A recent decision of the Austrian Supreme Court (short “OGH”) dealt with the procedural impediment of lis pendens, which barrs the claimant from bringing a new lawsuit against the same defendant (OGH 29.03.2022, case 4 Ob 163/21f). While the case itself is mostly of procedural interest, the underlying practical question is how to best end a pending court proceeding in Austria in case of a settlement. Therefore, before I discuss the ruling of the OGH, let me give you a brief overview of how litigation can be terminated.


Once a lawsuit has been started and the writ has been served on the defendant, it cannot simply be withdrawn. So if the parties reach settlement after this point, here are the options:


  1. The claim can be withdrawn provided that (i) the Claimant renounces all claims that were subject to the lawsuit and pays all cost of the defendant, or (ii) the defendant consents and the parties agree on costs. This option is sometimes chosen if the case is clear, or if the defendant has not yet filed a response and wishes to avoid the cost of that.
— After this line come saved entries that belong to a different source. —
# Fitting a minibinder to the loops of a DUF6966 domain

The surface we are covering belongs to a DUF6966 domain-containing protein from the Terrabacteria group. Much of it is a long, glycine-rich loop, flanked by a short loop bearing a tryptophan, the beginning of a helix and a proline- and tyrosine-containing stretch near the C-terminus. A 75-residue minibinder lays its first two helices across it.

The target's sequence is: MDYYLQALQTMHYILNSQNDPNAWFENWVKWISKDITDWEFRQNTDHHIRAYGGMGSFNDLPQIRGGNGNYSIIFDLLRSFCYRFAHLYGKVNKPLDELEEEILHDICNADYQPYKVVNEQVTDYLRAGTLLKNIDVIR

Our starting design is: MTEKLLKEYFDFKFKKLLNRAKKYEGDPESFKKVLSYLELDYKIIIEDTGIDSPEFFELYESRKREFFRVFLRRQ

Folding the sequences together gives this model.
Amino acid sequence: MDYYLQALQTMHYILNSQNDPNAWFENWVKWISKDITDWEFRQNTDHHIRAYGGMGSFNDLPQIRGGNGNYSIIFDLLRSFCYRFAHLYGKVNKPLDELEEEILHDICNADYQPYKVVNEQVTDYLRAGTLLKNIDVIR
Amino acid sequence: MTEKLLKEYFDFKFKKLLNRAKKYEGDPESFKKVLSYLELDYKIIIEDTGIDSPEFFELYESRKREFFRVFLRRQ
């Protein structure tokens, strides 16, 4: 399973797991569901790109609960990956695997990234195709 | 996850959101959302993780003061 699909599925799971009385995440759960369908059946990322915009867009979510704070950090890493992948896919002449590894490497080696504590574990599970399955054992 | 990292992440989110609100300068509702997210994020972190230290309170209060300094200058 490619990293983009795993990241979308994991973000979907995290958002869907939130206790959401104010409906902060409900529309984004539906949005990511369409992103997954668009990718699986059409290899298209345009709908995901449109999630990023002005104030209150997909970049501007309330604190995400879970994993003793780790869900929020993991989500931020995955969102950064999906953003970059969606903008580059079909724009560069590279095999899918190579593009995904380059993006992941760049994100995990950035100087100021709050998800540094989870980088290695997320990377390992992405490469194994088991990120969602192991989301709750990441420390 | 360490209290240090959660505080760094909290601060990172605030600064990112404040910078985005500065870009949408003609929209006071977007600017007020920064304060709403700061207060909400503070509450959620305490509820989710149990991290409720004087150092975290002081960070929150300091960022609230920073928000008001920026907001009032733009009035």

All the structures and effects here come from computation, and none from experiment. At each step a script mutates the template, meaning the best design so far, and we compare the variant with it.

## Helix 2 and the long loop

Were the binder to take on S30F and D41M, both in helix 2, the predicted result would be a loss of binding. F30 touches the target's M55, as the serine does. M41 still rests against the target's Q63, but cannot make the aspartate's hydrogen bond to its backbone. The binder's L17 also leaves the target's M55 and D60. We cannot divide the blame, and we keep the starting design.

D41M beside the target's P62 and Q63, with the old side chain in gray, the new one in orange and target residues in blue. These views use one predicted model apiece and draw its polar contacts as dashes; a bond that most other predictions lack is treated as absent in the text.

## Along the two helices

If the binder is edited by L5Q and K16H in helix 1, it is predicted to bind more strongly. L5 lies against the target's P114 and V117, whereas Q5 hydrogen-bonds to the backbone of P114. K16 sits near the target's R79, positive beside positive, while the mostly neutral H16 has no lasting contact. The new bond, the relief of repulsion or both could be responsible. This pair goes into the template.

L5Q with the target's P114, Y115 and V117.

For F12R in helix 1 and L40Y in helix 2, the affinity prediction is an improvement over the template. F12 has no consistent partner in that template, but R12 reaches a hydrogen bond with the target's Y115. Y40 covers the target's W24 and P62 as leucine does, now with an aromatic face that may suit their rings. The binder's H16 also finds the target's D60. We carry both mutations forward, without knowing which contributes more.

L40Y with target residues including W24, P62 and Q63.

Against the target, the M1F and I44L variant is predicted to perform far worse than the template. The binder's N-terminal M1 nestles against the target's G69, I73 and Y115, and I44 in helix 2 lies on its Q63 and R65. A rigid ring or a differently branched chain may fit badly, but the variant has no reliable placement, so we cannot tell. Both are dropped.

  1. Alternatively, the parties can conclude a formal settlement in an oral hearing. In that case the Court will issue a settlement copy, which gives the claimant a legally enforceable title, should the Defendant not comply with the terms of the settlement.


  1. Sometimes, however, the parties in a trademarks (or other) legal dispute reach an out-of-court settlement, but decide not to formally conclude the pending infringement proceedings in line with these options. In that case, parties frequently agree on an informal “stay” or “Ruhen” of the proceedings, that may be either a temporary (aka “simple”) or a perpetual dormancy.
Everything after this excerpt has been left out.